In "Triumph of the Optimists: 101 years of Global Investment Returns", Elroy Dimson, Paul Marsh and Mike Staunton of the London Business School also question whether future returns will match those of the recent past. The global post-war bull market in shares, they say, owed much to two trends that cannot be relied on to continue. First, the world enjoyed a long period of relative peace and prosperity far exceeding expectations at the end of the war. Second, equity holders increasingly diversified their portfolios, which led them to regard their shares as less risky and therefore more valuable.
Physics Envy
Why do so many people cling so hard to the notion of efficient markets? Andrew Lo, an economist at MIT, suggests that they may be suffering from a "peculiar psychological disorder known as 'physics envy'...We would love to have three laws that explain 99% of economic behaviour; instead, we have about 99 laws that explain maybe 3% of economic behaviour. Nevertheless, we like to talk as if we are dealing with physical phenomena."

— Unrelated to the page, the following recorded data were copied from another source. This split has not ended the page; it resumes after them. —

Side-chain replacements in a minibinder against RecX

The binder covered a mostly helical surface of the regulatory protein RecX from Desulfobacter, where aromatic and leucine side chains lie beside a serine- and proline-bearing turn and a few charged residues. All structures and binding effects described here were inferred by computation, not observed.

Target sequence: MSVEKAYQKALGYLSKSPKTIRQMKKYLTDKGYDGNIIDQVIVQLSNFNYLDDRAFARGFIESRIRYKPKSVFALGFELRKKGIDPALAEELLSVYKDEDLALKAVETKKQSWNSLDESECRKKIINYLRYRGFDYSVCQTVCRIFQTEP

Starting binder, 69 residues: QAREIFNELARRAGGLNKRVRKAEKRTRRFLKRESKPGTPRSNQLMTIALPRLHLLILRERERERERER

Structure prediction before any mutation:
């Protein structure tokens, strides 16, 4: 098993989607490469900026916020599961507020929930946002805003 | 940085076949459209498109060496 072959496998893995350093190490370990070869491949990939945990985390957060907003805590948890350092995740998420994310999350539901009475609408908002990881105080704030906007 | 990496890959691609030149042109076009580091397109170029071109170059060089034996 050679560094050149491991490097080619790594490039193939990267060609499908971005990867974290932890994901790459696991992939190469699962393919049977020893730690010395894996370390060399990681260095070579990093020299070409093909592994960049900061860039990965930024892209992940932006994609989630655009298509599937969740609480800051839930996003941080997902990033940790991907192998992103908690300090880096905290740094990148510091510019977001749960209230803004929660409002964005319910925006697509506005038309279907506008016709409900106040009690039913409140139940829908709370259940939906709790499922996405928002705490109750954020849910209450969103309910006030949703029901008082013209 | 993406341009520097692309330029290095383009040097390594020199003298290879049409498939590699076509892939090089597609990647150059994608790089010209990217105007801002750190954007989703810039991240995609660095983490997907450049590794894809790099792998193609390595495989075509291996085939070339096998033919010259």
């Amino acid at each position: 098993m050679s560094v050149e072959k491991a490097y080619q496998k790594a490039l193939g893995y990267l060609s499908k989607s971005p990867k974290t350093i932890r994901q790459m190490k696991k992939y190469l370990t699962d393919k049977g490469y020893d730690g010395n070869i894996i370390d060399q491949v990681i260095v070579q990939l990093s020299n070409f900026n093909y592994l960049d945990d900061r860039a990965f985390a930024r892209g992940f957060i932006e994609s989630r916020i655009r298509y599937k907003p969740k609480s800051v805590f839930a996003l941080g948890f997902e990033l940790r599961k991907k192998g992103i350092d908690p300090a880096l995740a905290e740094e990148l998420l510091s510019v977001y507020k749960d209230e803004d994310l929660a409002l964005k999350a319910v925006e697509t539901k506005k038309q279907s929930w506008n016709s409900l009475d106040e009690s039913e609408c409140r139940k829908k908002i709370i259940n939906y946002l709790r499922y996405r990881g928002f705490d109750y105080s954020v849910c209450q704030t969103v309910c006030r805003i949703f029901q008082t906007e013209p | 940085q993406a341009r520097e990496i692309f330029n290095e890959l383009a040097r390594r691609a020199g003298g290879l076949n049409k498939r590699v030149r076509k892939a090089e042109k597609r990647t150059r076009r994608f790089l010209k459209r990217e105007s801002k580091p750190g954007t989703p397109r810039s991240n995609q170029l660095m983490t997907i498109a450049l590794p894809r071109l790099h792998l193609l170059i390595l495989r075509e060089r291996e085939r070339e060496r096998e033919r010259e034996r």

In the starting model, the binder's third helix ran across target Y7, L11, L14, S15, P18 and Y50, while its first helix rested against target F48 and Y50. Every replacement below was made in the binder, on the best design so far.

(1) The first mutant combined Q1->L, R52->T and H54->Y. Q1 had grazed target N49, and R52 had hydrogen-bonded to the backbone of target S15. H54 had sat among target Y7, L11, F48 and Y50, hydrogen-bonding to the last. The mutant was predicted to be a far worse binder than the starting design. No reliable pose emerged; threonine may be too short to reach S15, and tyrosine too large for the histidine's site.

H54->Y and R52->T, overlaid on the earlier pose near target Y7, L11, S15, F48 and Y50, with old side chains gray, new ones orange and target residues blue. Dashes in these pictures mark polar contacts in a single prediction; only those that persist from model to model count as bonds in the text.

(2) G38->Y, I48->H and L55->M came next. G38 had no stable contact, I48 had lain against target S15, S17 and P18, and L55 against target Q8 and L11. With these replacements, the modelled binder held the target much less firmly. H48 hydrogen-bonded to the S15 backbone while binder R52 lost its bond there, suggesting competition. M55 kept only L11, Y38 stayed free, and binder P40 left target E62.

There may be some truth in this. In 1947 Paul Samuelson, later awarded the Nobel prize for economics, set out to apply the principles of thermodynamics to economics. More recently, Bill Sharpe, another Nobel-prize winner for his contribution to modern finance, wrote an interesting paper on "Nuclear Financial Economics", drawing parallels with nuclear science. This work yielded some useful insights, but left a lot of question marks.
Emanuel Derman of Goldman Sachs, one of the growing number of former physicists working in investment banking, puts the financial world's physics envy into perspective. "There is no fundamental theory in finance. There are no laws." In finance, he says, you are playing against people, who value assets on the basis of their feelings about the future. "These feelings are ephemeral, or at best unstable."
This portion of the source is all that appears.